• TASK TO COMPLETE:
Only the lines from the start of the entries up to and including the line with "Structure prediction before" should be written out, exactly as they stand.

(Data records)
╭──

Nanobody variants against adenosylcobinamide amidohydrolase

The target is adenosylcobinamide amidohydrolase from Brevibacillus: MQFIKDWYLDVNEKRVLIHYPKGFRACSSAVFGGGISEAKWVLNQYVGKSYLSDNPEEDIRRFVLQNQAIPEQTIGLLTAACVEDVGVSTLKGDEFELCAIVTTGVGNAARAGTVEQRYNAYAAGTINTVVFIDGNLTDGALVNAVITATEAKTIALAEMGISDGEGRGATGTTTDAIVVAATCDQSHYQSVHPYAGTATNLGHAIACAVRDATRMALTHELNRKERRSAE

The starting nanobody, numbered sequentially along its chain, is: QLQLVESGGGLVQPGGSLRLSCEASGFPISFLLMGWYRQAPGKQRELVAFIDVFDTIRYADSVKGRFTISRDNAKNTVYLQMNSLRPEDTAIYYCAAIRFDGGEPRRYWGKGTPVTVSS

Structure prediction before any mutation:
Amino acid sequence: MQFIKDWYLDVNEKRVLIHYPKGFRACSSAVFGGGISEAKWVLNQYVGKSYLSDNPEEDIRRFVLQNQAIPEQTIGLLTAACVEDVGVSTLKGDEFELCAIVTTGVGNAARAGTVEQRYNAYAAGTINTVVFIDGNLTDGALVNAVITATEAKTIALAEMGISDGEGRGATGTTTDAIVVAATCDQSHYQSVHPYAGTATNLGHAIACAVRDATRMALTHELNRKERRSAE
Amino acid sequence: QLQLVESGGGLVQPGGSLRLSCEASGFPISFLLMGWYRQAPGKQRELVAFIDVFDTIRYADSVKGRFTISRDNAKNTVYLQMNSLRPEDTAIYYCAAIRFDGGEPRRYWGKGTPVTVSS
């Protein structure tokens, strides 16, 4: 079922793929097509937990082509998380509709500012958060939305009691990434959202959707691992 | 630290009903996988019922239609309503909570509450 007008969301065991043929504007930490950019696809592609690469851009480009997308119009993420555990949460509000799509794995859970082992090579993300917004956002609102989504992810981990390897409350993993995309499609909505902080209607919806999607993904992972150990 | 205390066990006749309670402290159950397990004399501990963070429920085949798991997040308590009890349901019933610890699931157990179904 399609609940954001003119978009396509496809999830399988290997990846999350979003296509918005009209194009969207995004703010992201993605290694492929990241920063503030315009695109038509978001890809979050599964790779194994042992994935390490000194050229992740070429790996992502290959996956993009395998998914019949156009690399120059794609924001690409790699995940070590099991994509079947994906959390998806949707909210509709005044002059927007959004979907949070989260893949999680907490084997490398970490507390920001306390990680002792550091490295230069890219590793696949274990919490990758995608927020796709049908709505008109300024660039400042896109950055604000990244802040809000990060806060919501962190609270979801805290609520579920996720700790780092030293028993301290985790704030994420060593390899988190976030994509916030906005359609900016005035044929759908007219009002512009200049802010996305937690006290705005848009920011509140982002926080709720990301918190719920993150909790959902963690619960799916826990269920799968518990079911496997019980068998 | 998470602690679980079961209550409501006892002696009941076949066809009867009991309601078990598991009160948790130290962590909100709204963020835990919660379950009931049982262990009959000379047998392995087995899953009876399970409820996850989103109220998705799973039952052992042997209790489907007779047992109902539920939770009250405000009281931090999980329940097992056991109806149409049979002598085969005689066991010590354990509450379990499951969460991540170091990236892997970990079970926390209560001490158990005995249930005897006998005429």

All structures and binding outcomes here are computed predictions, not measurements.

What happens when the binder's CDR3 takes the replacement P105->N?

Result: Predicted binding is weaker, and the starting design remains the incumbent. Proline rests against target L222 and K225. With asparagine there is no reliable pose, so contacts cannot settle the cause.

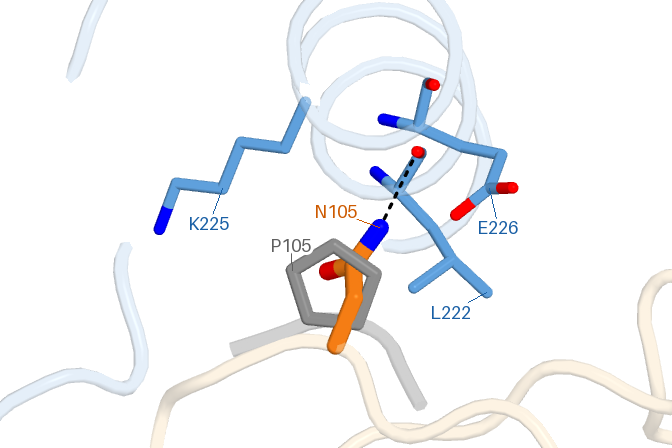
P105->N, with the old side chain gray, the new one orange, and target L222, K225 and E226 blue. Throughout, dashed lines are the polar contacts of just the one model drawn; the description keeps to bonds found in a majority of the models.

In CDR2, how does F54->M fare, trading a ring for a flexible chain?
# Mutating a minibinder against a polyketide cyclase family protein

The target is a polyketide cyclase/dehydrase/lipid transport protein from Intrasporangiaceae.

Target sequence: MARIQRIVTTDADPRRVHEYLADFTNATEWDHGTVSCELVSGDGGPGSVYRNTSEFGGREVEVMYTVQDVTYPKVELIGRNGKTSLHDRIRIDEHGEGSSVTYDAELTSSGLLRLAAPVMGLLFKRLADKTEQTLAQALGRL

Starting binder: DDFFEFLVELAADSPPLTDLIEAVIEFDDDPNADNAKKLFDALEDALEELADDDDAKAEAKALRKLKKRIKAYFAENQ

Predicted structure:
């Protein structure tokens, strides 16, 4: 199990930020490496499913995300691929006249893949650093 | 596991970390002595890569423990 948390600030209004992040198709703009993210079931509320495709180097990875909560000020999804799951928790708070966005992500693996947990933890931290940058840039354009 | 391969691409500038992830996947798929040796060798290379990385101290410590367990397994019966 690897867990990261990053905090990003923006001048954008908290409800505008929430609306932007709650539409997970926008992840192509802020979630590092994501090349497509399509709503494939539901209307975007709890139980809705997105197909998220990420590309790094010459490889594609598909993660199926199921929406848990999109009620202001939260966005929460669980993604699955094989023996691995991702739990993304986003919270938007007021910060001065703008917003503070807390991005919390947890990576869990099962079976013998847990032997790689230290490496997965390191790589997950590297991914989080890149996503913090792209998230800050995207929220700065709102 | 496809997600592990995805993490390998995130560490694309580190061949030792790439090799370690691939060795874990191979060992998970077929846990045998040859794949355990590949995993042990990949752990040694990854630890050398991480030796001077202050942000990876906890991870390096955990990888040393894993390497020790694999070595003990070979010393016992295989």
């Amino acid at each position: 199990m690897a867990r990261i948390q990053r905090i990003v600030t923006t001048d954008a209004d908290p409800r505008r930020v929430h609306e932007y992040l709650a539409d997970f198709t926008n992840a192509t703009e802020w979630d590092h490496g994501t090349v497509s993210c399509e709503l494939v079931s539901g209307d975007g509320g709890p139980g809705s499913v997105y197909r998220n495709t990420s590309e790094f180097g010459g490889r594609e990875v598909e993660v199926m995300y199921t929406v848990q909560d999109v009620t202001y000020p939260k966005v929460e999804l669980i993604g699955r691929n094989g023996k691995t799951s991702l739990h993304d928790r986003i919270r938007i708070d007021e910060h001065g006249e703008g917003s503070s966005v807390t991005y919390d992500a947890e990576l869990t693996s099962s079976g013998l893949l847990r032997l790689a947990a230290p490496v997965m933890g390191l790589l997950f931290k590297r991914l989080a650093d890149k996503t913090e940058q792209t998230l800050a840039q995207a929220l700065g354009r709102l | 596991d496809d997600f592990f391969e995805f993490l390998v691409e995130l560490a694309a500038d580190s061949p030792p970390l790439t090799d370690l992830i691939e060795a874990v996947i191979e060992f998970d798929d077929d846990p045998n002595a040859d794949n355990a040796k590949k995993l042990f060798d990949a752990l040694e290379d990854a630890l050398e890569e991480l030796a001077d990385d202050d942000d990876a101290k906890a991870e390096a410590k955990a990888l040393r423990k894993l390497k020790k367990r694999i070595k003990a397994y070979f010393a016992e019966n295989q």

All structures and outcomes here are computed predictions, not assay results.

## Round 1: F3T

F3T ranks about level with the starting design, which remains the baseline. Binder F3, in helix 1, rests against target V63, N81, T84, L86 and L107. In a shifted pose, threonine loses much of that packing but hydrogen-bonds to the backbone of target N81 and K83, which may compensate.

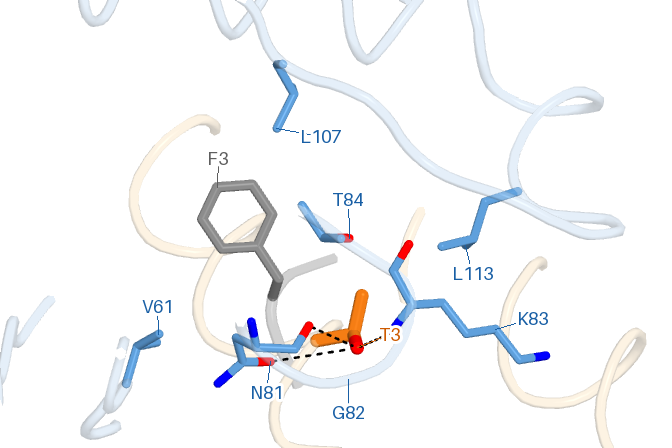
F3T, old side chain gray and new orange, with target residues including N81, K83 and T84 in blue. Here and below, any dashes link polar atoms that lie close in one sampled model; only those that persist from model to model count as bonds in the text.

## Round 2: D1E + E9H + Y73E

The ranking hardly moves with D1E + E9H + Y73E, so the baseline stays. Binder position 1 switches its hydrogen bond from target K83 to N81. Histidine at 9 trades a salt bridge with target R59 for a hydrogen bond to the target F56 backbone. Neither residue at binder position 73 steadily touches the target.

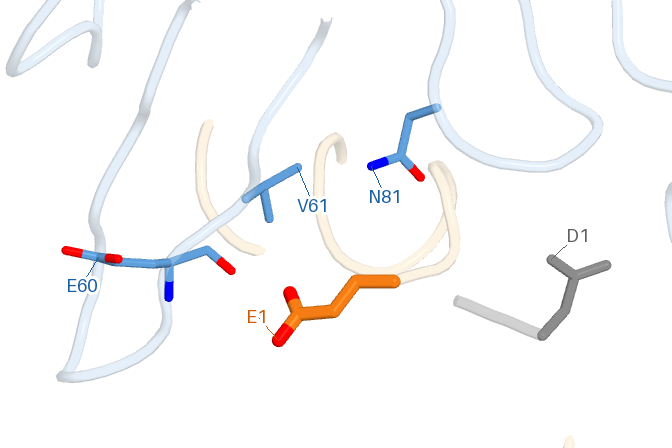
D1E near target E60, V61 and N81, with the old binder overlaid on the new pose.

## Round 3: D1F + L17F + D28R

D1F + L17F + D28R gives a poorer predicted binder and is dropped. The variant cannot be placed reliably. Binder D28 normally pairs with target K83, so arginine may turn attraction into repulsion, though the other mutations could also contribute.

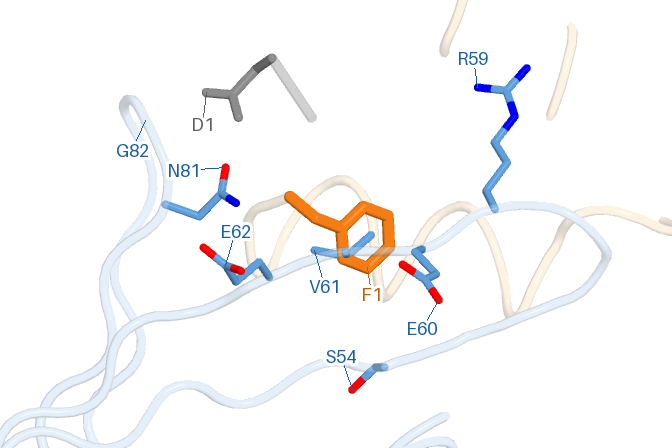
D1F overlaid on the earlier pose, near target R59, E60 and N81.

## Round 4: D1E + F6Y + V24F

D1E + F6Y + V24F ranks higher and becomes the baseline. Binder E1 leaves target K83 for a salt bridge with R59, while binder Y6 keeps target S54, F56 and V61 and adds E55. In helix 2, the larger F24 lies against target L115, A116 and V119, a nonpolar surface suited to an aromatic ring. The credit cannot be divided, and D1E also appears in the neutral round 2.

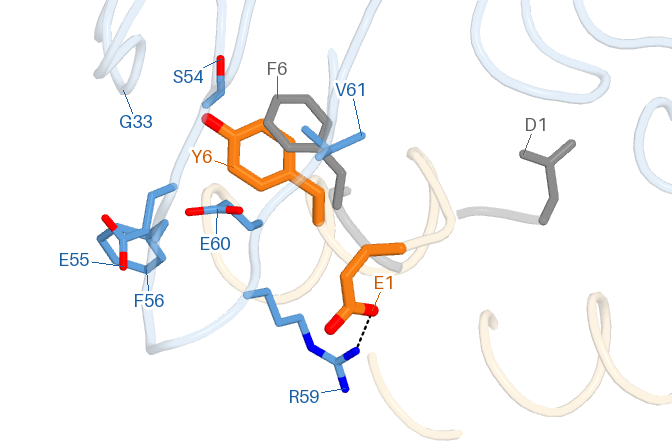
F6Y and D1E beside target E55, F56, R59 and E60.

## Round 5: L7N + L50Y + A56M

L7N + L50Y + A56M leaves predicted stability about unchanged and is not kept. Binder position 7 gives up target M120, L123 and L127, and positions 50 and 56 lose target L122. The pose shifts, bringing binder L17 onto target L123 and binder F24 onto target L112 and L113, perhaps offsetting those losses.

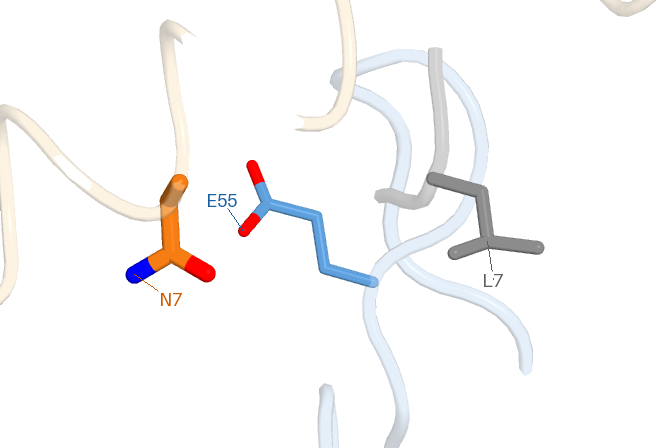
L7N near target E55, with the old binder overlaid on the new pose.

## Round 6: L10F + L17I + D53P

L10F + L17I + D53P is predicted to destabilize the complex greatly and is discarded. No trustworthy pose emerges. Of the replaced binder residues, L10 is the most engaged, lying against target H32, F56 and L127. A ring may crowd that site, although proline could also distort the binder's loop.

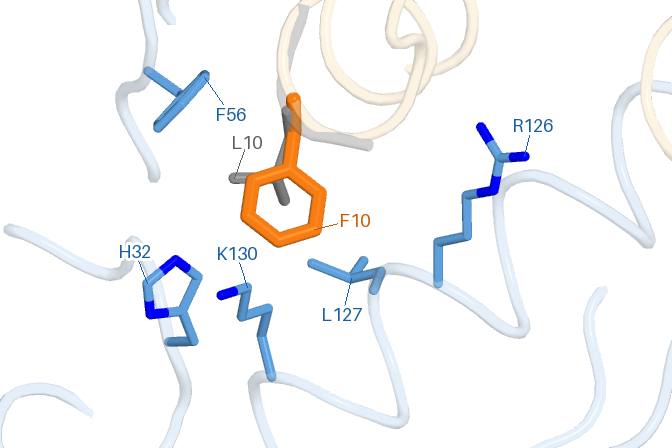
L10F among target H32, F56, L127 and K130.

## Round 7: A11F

╰──

• RESPONSE AREA:
Nanobody variants against adenosylcobinamide amidohydrolase

The target is adenosylcobinamide amidohydrolase from Brevibacillus: MQFIKDWYLDVNEKRVLIHYPKGFRACSSAVFGGGISEAKWVLNQYVGKSYLSDNPEEDIRRFVLQNQAIPEQTIGLLTAACVEDVGVSTLKGDEFELCAIVTTGVGNAARAGTVEQRYNAYAAGTINTVVFIDGNLTDGALVNAVITATEAKTIALAEMGISDGEGRGATGTTTDAIVVAATCDQSHYQSVHPYAGTATNLGHAIACAVRDATRMALTHELNRKERRSAE

The starting nanobody, numbered sequentially along its chain, is: QLQLVESGGGLVQPGGSLRLSCEASGFPISFLLMGWYRQAPGKQRELVAFIDVFDTIRYADSVKGRFTISRDNAKNTVYLQMNSLRPEDTAIYYCAAIRFDGGEPRRYWGKGTPVTVSS

Structure prediction before any mutation:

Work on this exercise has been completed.